Мы выходим из его служебного кабинета и вместе идем к пустынному концу платформы. Там он останавливается, снимает свои темные очки и весело произносит:
— Здравия желаю, господин полковник!
— Астахов?., что это такое?., что за наряд у Вас?., как Вы попали сюда?., почему Вы в темных очках? — забросал я его вопросами.
Астахов[114] — первопоходник. Был при генерале Эрдели. После 2-го Кубанского похода произведен в прапорщики. Под станицей Михайловской Лабинского отдела я застал его помощником начальника команды связи Корниловского конного полка у хорунжего Ишутина.[115] Высокий, стройный, проворный, веселый, смелый на слова — его почему-то не любили в полку офицеры, его же сверстники из урядников. Возможно, потому, что он был очень разговорчив и на остроту над ним отвечал также остротой. Возможно, не любили его за активность. И когда потребовался от полка один офицер в штаб нашей 1-й Конной дивизии, коей тогда командовал генерал-майор Врангель, Астахов согласился быть там.

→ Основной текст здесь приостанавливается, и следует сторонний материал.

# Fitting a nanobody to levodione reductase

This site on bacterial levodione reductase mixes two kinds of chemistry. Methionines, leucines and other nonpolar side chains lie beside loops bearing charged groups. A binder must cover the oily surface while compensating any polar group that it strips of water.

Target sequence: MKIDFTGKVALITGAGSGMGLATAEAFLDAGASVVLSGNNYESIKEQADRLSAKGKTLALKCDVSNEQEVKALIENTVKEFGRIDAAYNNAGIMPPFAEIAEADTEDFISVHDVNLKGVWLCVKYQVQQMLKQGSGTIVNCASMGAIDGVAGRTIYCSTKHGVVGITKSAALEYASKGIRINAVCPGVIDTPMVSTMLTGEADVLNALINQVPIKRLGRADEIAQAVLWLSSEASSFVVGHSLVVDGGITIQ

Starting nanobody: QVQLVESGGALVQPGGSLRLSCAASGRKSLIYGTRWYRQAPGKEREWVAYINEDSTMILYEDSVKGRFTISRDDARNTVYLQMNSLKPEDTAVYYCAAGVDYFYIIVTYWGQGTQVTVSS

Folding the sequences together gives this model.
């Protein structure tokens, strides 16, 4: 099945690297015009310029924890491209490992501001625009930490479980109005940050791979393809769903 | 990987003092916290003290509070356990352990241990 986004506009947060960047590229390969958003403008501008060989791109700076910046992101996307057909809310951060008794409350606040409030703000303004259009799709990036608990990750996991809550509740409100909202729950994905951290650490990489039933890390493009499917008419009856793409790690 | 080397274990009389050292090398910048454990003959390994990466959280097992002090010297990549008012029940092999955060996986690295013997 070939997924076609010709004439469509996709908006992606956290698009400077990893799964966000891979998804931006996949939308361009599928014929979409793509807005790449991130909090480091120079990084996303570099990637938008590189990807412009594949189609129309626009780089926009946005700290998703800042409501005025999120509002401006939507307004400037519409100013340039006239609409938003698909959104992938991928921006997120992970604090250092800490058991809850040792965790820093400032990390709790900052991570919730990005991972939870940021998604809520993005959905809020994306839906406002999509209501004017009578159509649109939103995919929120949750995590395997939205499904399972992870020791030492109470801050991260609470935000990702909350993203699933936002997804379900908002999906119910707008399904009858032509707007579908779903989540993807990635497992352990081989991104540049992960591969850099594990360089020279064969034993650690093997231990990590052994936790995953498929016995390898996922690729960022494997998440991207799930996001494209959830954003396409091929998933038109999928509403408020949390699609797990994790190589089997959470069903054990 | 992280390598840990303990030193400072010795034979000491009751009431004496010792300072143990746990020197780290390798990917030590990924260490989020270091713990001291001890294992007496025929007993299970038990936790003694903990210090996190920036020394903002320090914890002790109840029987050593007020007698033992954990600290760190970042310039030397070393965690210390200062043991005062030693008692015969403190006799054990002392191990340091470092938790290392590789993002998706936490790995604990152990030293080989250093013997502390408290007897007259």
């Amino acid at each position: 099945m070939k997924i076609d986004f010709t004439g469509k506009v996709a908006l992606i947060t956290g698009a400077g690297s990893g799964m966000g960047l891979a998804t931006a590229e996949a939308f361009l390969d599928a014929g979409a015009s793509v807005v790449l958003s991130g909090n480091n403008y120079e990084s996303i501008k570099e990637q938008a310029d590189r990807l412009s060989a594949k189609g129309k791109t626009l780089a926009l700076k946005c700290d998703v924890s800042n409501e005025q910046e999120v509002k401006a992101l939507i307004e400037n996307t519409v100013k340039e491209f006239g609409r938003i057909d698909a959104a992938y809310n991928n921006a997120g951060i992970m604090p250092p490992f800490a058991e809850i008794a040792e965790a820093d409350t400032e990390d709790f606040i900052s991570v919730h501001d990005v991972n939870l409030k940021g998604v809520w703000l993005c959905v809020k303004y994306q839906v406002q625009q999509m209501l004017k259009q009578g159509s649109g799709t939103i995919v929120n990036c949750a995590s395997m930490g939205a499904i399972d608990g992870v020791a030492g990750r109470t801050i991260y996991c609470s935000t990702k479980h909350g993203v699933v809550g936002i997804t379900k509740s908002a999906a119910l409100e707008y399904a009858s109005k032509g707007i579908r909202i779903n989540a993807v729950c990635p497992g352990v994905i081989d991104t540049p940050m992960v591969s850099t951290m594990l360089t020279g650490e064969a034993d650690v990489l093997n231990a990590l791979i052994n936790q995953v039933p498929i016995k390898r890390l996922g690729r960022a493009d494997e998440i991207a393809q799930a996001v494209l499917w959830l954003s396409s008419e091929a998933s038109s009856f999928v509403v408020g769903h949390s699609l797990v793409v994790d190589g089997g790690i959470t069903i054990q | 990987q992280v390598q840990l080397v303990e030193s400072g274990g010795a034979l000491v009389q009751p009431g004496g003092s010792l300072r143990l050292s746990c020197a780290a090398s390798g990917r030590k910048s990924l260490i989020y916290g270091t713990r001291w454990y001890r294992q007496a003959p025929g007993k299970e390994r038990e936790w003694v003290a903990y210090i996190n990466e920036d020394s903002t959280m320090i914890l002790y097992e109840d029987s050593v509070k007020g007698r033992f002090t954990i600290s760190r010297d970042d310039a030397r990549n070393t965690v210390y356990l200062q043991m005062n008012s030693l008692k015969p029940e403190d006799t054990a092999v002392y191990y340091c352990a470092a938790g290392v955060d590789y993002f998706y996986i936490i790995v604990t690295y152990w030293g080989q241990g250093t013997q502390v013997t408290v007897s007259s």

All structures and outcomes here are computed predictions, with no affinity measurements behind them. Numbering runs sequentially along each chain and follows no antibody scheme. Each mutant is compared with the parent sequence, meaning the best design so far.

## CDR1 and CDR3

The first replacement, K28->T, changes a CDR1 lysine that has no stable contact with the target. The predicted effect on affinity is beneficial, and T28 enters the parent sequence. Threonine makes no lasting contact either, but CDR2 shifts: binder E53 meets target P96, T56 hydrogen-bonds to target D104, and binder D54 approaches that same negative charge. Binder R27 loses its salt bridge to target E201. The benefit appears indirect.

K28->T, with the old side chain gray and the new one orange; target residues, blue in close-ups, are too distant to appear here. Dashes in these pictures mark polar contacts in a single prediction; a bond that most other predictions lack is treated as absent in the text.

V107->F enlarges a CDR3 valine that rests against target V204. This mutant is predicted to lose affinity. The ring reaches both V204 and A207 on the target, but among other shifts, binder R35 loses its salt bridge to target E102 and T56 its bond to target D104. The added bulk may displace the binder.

С тех пор я его не видел. Теперь он подпоручик и помощник коменданта станции Армавир. Его речь передо мною льется рекой. По выговору никто не может подумать, что он был урядником. Его красная комендантская фуражка — эмблема власти. Его же темные очки для того, чтобы его не узнавали те, кто для него был невыгоден. И устроился он на эту должность для того, чтобы иметь здесь свою казачью власть — так он, как и раньше, очень быстро говоря, пояснил мне.